> _What is required_
For the data below, retype word for word the lines from the one containing "Introducing L54E and" through the one containing "V98W and R103Y, both"; drop the pictures.
START Data for the task
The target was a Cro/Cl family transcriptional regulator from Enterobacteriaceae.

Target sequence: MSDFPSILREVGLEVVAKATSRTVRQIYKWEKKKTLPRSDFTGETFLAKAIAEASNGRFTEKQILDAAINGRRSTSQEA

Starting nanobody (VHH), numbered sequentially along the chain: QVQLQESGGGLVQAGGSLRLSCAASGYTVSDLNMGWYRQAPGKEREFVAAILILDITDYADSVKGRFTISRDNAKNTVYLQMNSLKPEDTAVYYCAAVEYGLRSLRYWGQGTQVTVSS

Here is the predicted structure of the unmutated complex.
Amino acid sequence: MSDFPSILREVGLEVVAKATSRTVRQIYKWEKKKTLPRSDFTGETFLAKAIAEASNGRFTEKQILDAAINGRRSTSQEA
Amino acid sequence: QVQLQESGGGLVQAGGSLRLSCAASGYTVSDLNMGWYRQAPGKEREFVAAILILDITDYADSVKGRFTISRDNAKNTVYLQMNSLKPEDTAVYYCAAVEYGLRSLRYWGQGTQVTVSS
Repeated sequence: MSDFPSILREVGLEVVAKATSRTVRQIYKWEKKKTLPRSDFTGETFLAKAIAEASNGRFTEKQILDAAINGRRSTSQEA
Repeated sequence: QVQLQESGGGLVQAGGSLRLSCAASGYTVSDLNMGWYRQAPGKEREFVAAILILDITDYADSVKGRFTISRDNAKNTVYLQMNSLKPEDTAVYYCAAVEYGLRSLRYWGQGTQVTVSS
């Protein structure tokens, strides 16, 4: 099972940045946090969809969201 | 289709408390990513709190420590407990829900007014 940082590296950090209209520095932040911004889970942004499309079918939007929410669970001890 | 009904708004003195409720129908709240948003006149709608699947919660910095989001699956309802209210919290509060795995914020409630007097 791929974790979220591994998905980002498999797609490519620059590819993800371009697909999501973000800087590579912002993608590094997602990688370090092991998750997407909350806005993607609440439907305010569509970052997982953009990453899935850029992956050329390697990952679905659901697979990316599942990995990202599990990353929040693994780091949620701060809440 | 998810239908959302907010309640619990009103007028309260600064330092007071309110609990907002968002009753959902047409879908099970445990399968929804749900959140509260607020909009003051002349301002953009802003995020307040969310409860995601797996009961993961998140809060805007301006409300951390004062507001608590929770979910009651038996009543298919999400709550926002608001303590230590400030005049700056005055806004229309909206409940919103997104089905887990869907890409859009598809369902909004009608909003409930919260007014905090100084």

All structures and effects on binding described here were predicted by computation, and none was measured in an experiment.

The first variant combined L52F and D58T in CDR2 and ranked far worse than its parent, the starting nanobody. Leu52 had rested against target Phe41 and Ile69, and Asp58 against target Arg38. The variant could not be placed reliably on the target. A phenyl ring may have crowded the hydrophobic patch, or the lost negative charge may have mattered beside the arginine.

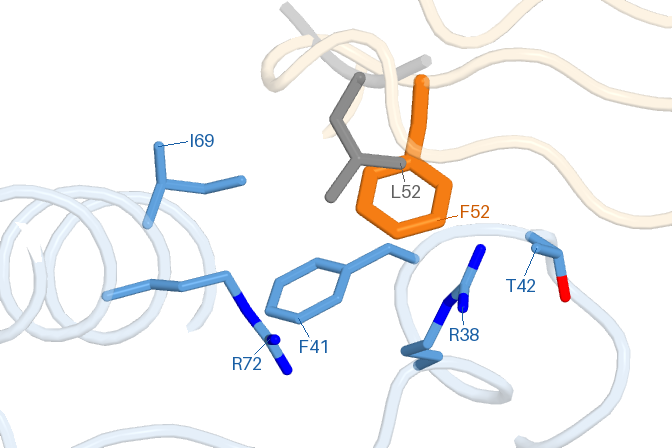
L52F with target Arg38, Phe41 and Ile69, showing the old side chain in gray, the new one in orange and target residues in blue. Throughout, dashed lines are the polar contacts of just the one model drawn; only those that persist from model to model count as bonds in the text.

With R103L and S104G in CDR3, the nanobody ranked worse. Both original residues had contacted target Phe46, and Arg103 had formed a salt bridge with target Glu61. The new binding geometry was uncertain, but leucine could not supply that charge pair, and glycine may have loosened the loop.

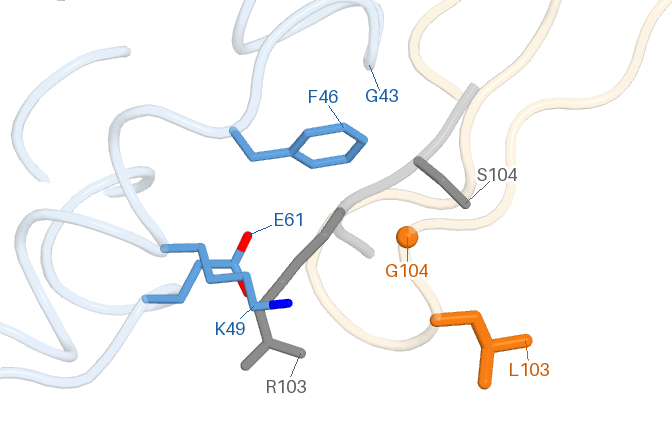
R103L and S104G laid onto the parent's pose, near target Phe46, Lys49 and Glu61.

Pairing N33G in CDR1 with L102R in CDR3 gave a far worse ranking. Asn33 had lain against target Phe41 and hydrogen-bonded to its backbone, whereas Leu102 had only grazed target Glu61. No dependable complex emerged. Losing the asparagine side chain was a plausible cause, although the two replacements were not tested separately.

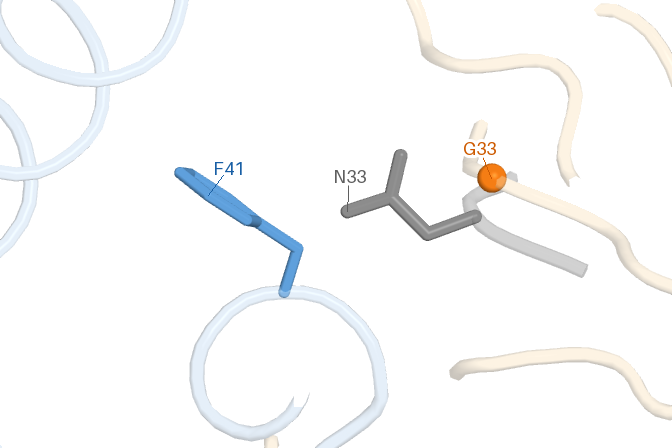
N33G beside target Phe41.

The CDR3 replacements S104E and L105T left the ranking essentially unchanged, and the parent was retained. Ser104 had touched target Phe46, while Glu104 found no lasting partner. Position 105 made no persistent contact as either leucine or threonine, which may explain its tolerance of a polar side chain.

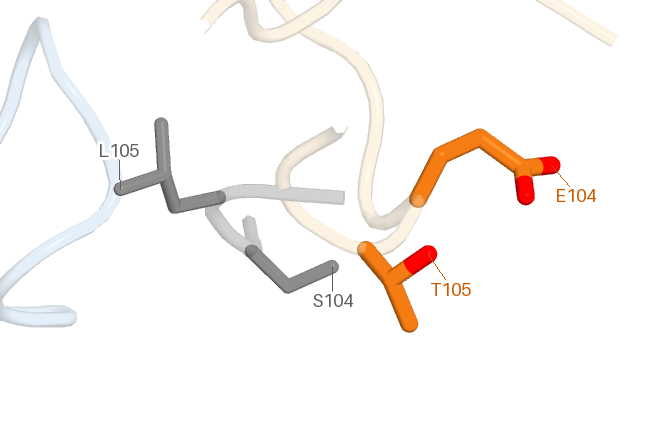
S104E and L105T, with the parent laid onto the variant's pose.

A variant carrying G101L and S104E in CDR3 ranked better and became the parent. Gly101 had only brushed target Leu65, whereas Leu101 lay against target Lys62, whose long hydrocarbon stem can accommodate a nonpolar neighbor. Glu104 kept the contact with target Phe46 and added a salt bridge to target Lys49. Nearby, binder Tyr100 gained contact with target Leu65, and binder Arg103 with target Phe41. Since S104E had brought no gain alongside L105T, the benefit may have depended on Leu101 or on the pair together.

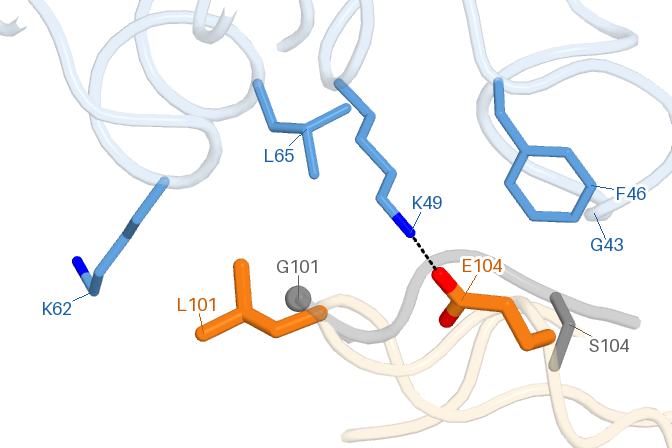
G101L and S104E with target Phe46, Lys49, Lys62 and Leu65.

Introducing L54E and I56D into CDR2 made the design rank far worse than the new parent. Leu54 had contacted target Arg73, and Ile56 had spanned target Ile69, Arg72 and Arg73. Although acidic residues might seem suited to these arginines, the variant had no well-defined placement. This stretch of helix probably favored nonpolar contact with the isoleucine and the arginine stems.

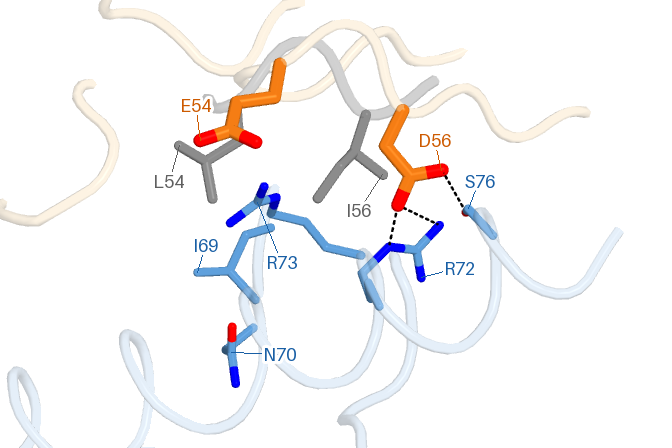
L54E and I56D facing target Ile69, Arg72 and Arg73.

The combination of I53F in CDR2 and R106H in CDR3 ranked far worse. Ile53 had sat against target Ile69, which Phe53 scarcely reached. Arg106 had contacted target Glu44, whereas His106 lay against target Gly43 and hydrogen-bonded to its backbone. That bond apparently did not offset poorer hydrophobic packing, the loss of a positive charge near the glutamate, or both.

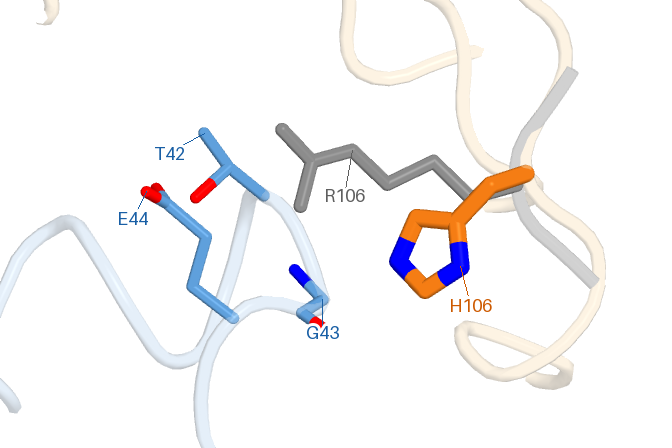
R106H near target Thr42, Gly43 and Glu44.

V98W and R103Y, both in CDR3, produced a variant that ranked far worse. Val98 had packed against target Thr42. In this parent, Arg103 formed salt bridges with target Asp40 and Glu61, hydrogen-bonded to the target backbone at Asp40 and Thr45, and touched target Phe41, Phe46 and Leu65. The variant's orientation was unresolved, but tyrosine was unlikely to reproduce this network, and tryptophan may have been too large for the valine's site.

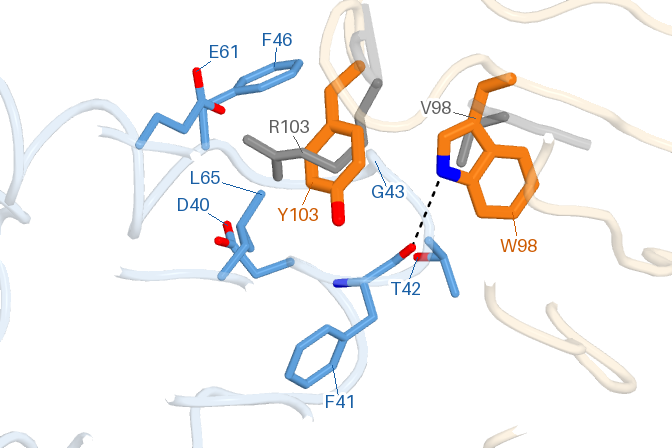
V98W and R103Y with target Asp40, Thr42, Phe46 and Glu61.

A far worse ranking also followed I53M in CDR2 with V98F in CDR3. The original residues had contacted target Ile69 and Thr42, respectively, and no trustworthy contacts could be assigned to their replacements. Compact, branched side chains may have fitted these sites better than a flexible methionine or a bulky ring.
END Data for the task
> _Solution to this task_
Introducing L54E and I56D into CDR2 made the design rank far worse than the new parent. Leu54 had contacted target Arg73, and Ile56 had spanned target Ile69, Arg72 and Arg73. Although acidic residues might seem suited to these arginines, the variant had no well-defined placement. This stretch of helix probably favored nonpolar contact with the isoleucine and the arginine stems.

L54E and I56D facing target Ile69, Arg72 and Arg73.

The combination of I53F in CDR2 and R106H in CDR3 ranked far worse. Ile53 had sat against target Ile69, which Phe53 scarcely reached. Arg106 had contacted target Glu44, whereas His106 lay against target Gly43 and hydrogen-bonded to its backbone. That bond apparently did not offset poorer hydrophobic packing, the loss of a positive charge near the glutamate, or both.

R106H near target Thr42, Gly43 and Glu44.

V98W and R103Y, both in CDR3, produced a variant that ranked far worse. Val98 had packed against target Thr42. In this parent, Arg103 formed salt bridges with target Asp40 and Glu61, hydrogen-bonded to the target backbone at Asp40 and Thr45, and touched target Phe41, Phe46 and Leu65. The variant's orientation was unresolved, but tyrosine was unlikely to reproduce this network, and tryptophan may have been too large for the valine's site.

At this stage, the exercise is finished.